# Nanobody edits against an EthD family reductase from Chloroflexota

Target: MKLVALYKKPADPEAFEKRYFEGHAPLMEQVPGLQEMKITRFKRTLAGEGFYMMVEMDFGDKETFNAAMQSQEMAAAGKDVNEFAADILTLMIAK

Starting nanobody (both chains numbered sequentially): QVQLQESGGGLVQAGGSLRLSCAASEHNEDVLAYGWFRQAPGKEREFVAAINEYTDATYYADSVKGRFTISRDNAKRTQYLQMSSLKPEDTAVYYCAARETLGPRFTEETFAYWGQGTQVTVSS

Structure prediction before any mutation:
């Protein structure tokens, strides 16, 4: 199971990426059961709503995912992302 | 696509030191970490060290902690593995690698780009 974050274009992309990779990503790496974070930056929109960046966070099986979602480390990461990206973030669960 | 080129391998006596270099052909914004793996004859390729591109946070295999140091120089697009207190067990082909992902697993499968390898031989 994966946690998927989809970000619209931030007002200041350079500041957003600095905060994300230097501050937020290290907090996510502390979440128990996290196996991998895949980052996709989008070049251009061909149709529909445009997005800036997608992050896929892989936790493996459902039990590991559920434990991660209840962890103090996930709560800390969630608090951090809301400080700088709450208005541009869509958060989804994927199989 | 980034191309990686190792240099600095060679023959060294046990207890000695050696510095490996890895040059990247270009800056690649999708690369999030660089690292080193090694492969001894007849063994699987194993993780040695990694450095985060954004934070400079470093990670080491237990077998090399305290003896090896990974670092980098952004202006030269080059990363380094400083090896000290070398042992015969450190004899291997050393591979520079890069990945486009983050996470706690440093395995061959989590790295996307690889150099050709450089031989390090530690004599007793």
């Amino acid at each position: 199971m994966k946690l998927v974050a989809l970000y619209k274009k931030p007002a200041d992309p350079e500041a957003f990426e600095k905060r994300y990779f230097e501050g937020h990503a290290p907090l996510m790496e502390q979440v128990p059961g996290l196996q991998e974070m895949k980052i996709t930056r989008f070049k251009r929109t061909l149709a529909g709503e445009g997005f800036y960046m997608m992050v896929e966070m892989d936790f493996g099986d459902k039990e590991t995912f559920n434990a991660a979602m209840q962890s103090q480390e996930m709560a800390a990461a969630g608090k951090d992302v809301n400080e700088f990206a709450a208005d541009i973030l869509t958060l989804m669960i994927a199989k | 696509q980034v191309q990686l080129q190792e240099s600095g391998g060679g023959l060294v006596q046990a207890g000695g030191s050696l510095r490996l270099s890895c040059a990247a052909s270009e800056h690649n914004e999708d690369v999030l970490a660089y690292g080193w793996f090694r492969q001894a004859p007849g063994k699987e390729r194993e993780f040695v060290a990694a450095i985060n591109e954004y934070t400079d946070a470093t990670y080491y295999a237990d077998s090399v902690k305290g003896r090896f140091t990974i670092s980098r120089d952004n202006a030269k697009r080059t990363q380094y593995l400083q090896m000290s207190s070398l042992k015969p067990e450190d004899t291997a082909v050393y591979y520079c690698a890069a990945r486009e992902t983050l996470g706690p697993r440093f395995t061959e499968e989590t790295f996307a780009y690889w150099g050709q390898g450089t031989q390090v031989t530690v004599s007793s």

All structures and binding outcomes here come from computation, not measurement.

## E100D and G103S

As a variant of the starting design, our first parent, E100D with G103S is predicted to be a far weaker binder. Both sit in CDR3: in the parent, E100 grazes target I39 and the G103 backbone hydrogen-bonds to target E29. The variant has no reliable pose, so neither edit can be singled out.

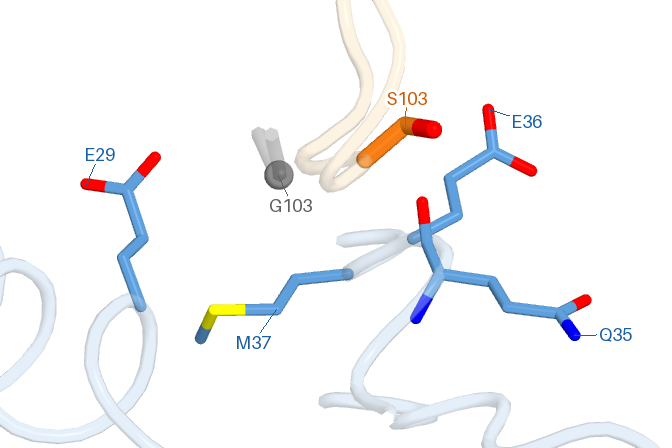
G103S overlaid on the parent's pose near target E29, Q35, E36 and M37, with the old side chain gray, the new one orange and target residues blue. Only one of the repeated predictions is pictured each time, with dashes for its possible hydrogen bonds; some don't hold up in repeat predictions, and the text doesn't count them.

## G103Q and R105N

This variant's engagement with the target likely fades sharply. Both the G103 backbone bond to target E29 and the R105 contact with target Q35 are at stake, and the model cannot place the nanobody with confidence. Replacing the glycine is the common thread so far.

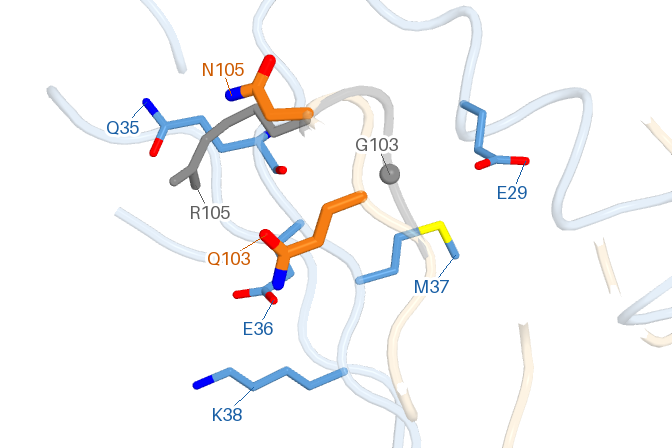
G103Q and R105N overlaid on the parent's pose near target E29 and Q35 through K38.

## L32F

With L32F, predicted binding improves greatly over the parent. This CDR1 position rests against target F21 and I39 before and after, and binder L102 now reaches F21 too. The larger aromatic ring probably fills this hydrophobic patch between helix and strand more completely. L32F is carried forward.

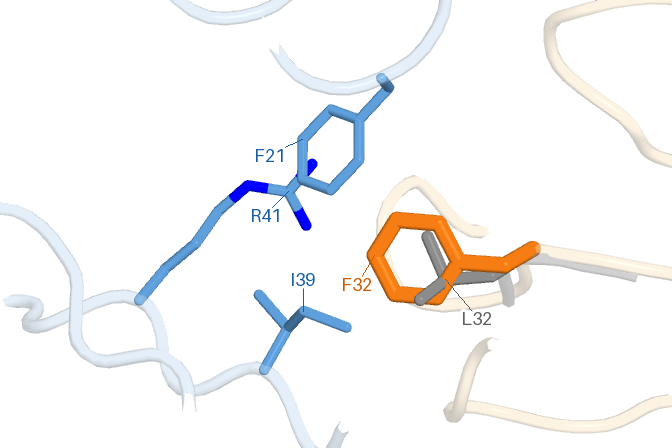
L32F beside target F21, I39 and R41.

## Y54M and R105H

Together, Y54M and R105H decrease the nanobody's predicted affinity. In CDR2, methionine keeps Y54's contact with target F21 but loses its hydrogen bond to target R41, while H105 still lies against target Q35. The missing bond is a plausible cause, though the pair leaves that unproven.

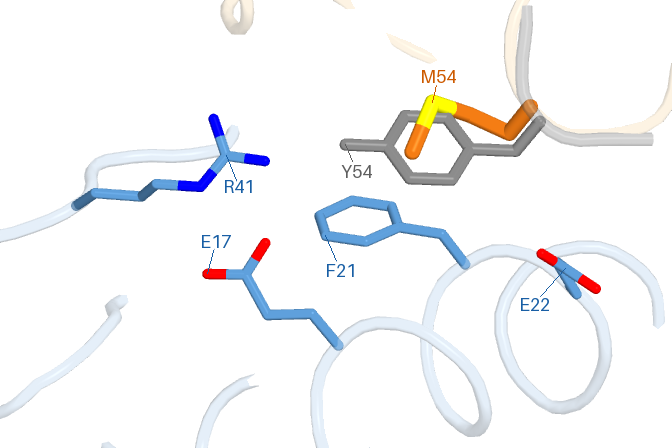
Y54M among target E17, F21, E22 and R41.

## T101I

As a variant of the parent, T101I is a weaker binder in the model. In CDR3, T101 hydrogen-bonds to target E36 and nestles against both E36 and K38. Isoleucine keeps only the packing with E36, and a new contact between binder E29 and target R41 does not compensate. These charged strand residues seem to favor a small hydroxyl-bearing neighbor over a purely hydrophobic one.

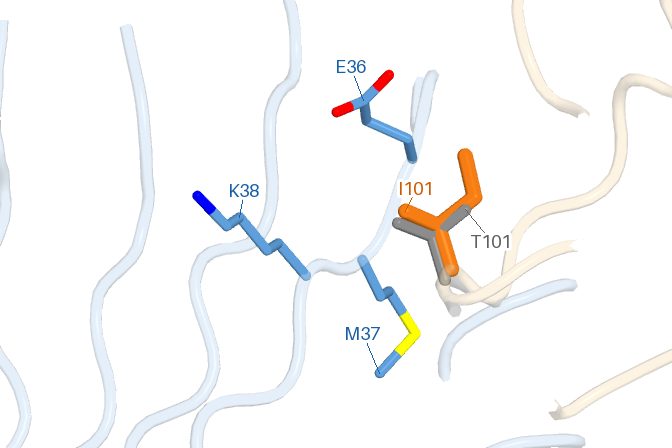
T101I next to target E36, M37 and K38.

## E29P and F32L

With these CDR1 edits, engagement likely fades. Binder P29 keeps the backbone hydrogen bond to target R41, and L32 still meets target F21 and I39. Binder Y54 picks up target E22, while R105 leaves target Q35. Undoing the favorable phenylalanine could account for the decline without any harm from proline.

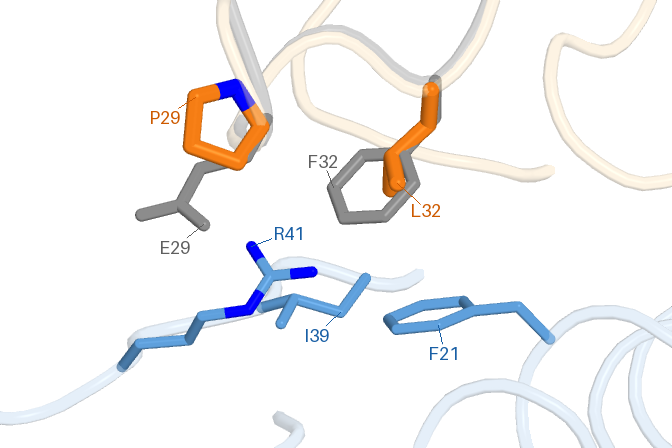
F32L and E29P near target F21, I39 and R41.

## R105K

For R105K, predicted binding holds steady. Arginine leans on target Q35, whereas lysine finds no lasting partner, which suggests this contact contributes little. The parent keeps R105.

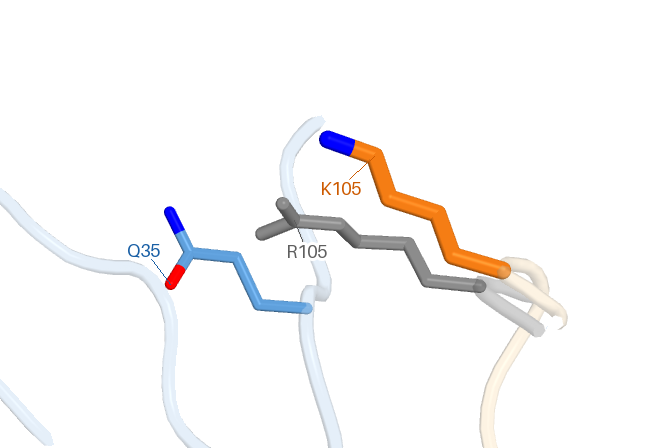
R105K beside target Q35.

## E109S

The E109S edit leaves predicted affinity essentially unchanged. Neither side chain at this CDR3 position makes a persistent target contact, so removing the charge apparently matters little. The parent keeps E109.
━━━━━━━━━━
Set down all entries above again, exactly, without images.

# Nanobody edits against an EthD family reductase from Chloroflexota

Target: MKLVALYKKPADPEAFEKRYFEGHAPLMEQVPGLQEMKITRFKRTLAGEGFYMMVEMDFGDKETFNAAMQSQEMAAAGKDVNEFAADILTLMIAK

Starting nanobody (both chains numbered sequentially): QVQLQESGGGLVQAGGSLRLSCAASEHNEDVLAYGWFRQAPGKEREFVAAINEYTDATYYADSVKGRFTISRDNAKRTQYLQMSSLKPEDTAVYYCAARETLGPRFTEETFAYWGQGTQVTVSS

Structure prediction before any mutation:
């Protein structure tokens, strides 16, 4: 199971990426059961709503995912992302 | 696509030191970490060290902690593995690698780009 974050274009992309990779990503790496974070930056929109960046966070099986979602480390990461990206973030669960 | 080129391998006596270099052909914004793996004859390729591109946070295999140091120089697009207190067990082909992902697993499968390898031989 994966946690998927989809970000619209931030007002200041350079500041957003600095905060994300230097501050937020290290907090996510502390979440128990996290196996991998895949980052996709989008070049251009061909149709529909445009997005800036997608992050896929892989936790493996459902039990590991559920434990991660209840962890103090996930709560800390969630608090951090809301400080700088709450208005541009869509958060989804994927199989 | 980034191309990686190792240099600095060679023959060294046990207890000695050696510095490996890895040059990247270009800056690649999708690369999030660089690292080193090694492969001894007849063994699987194993993780040695990694450095985060954004934070400079470093990670080491237990077998090399305290003896090896990974670092980098952004202006030269080059990363380094400083090896000290070398042992015969450190004899291997050393591979520079890069990945486009983050996470706690440093395995061959989590790295996307690889150099050709450089031989390090530690004599007793």
């Amino acid at each position: 199971m994966k946690l998927v974050a989809l970000y619209k274009k931030p007002a200041d992309p350079e500041a957003f990426e600095k905060r994300y990779f230097e501050g937020h990503a290290p907090l996510m790496e502390q979440v128990p059961g996290l196996q991998e974070m895949k980052i996709t930056r989008f070049k251009r929109t061909l149709a529909g709503e445009g997005f800036y960046m997608m992050v896929e966070m892989d936790f493996g099986d459902k039990e590991t995912f559920n434990a991660a979602m209840q962890s103090q480390e996930m709560a800390a990461a969630g608090k951090d992302v809301n400080e700088f990206a709450a208005d541009i973030l869509t958060l989804m669960i994927a199989k | 696509q980034v191309q990686l080129q190792e240099s600095g391998g060679g023959l060294v006596q046990a207890g000695g030191s050696l510095r490996l270099s890895c040059a990247a052909s270009e800056h690649n914004e999708d690369v999030l970490a660089y690292g080193w793996f090694r492969q001894a004859p007849g063994k699987e390729r194993e993780f040695v060290a990694a450095i985060n591109e954004y934070t400079d946070a470093t990670y080491y295999a237990d077998s090399v902690k305290g003896r090896f140091t990974i670092s980098r120089d952004n202006a030269k697009r080059t990363q380094y593995l400083q090896m000290s207190s070398l042992k015969p067990e450190d004899t291997a082909v050393y591979y520079c690698a890069a990945r486009e992902t983050l996470g706690p697993r440093f395995t061959e499968e989590t790295f996307a780009y690889w150099g050709q390898g450089t031989q390090v031989t530690v004599s007793s």

All structures and binding outcomes here come from computation, not measurement.

## E100D and G103S

As a variant of the starting design, our first parent, E100D with G103S is predicted to be a far weaker binder. Both sit in CDR3: in the parent, E100 grazes target I39 and the G103 backbone hydrogen-bonds to target E29. The variant has no reliable pose, so neither edit can be singled out.

G103S overlaid on the parent's pose near target E29, Q35, E36 and M37, with the old side chain gray, the new one orange and target residues blue. Only one of the repeated predictions is pictured each time, with dashes for its possible hydrogen bonds; some don't hold up in repeat predictions, and the text doesn't count them.

## G103Q and R105N

This variant's engagement with the target likely fades sharply. Both the G103 backbone bond to target E29 and the R105 contact with target Q35 are at stake, and the model cannot place the nanobody with confidence. Replacing the glycine is the common thread so far.

G103Q and R105N overlaid on the parent's pose near target E29 and Q35 through K38.

## L32F

With L32F, predicted binding improves greatly over the parent. This CDR1 position rests against target F21 and I39 before and after, and binder L102 now reaches F21 too. The larger aromatic ring probably fills this hydrophobic patch between helix and strand more completely. L32F is carried forward.

L32F beside target F21, I39 and R41.

## Y54M and R105H

Together, Y54M and R105H decrease the nanobody's predicted affinity. In CDR2, methionine keeps Y54's contact with target F21 but loses its hydrogen bond to target R41, while H105 still lies against target Q35. The missing bond is a plausible cause, though the pair leaves that unproven.

Y54M among target E17, F21, E22 and R41.

## T101I

As a variant of the parent, T101I is a weaker binder in the model. In CDR3, T101 hydrogen-bonds to target E36 and nestles against both E36 and K38. Isoleucine keeps only the packing with E36, and a new contact between binder E29 and target R41 does not compensate. These charged strand residues seem to favor a small hydroxyl-bearing neighbor over a purely hydrophobic one.

T101I next to target E36, M37 and K38.

## E29P and F32L

With these CDR1 edits, engagement likely fades. Binder P29 keeps the backbone hydrogen bond to target R41, and L32 still meets target F21 and I39. Binder Y54 picks up target E22, while R105 leaves target Q35. Undoing the favorable phenylalanine could account for the decline without any harm from proline.

F32L and E29P near target F21, I39 and R41.

## R105K

For R105K, predicted binding holds steady. Arginine leans on target Q35, whereas lysine finds no lasting partner, which suggests this contact contributes little. The parent keeps R105.

R105K beside target Q35.

## E109S

The E109S edit leaves predicted affinity essentially unchanged. Neither side chain at this CDR3 position makes a persistent target contact, so removing the charge apparently matters little. The parent keeps E109.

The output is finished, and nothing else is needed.